Focus on standardized tests ruining public education
Standardized Test Scores.
Those three words head the list of reasons why teachers like me give up their dream of relishing those joyful, “I get it!” moments with students — when we open their minds to the knowledge and critical thinking so crucial to their success.
The “No Child Left Behind” preoccupation with such scores has led to a “teaching to the test” academic sinkhole, dumbing-down an America too cheap to pay for competent teaching talent.
Crushing paperwork, time crunches, absurd curricula and unrealistic expectations only accelerate the resulting exodus of quality teachers.
President George W. Bush’s witless test-and-punish program is not the only cause.
“Libs and Lawyers” took away the proverbial whip (ceiling-mounted, facial-recognition video automatically streamed to misbehaving kids’ parents would help), thus ceding classroom control to incorrigibles.

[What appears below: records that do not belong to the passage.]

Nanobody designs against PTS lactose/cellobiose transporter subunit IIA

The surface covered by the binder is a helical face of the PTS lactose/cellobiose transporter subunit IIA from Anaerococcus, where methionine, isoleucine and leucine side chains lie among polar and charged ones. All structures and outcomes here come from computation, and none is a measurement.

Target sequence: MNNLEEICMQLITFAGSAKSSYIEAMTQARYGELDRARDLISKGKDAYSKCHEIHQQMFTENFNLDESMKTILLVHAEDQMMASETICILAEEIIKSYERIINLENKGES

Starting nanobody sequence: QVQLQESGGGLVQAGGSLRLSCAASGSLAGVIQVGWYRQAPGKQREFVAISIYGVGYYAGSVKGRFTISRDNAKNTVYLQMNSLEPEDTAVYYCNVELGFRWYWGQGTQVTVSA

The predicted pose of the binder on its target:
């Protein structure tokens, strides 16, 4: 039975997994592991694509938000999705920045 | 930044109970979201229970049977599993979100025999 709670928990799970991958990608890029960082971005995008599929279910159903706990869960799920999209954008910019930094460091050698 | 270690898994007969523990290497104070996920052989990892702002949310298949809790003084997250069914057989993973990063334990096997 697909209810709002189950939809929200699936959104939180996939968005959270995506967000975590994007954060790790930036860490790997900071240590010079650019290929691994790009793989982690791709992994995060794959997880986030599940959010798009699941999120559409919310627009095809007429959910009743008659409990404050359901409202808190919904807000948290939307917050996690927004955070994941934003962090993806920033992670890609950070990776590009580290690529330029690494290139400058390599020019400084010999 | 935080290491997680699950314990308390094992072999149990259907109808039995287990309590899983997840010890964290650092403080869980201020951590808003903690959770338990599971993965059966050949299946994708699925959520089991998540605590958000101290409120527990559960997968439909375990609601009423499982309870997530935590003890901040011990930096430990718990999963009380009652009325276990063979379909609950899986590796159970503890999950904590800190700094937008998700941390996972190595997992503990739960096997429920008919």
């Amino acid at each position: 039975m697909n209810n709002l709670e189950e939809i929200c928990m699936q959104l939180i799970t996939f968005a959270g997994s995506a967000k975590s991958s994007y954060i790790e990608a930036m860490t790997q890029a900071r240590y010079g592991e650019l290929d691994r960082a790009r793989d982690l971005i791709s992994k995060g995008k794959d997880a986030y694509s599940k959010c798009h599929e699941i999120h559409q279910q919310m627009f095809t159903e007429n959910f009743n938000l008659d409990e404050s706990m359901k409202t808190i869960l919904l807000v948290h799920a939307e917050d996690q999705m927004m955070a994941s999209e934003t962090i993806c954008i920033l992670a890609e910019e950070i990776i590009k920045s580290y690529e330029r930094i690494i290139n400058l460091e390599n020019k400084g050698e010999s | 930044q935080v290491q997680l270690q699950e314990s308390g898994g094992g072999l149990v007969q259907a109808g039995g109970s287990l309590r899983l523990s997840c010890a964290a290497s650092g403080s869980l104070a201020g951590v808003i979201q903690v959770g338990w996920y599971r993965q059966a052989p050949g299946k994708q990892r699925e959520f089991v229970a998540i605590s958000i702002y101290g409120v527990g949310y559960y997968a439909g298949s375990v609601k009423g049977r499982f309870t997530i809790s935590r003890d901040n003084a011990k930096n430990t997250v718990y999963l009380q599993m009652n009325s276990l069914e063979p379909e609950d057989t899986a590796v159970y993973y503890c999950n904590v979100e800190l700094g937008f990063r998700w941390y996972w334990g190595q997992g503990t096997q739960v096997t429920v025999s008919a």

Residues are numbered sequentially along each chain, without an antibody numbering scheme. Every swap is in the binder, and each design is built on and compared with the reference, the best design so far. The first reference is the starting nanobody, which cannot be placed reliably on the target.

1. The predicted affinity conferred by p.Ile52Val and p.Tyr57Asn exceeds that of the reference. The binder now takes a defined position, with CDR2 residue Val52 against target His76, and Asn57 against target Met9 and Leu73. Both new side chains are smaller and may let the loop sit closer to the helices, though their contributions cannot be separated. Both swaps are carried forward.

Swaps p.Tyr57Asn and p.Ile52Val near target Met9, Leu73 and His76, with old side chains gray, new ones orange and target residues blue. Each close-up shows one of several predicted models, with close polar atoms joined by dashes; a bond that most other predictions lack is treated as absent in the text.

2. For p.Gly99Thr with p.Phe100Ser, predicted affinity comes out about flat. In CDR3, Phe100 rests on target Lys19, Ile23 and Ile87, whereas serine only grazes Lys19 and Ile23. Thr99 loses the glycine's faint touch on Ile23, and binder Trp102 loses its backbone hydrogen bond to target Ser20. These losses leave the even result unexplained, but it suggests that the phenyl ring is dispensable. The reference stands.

Add a litany of silly regulations, pointless meetings, worthless data collection, poor judgment (remember the seventh grader suspended for doodling a stick figure of a rifleman?), chronically-complaining parents, and we get predictable results:
Universities now remediate, rather than augment.
Comedy shows street-interview college students for “ignorance-entertainment.”
And private-school siphonings exacerbate de facto resegregation.
Why would any sane teacher stay?
That question took me to an emotional place far from my childhood dream of becoming a teacher, when I played school every afternoon with my stuffed animals and toy chalkboard. It took me far from my realization that there was never really a question of what I would do. And far from the pride I took in my love of children, my organizational skills, and my ability to stimulate analytical thought.
I’m grateful that I still work with children, but in a less controlling setting.
Charlotte DiOrio worked in the Beaufort County School District from 1993 to 2016. She now works as an early interventionist for the South Carolina School for the Deaf and Blind coordinating services with local providers for children from birth to age 3.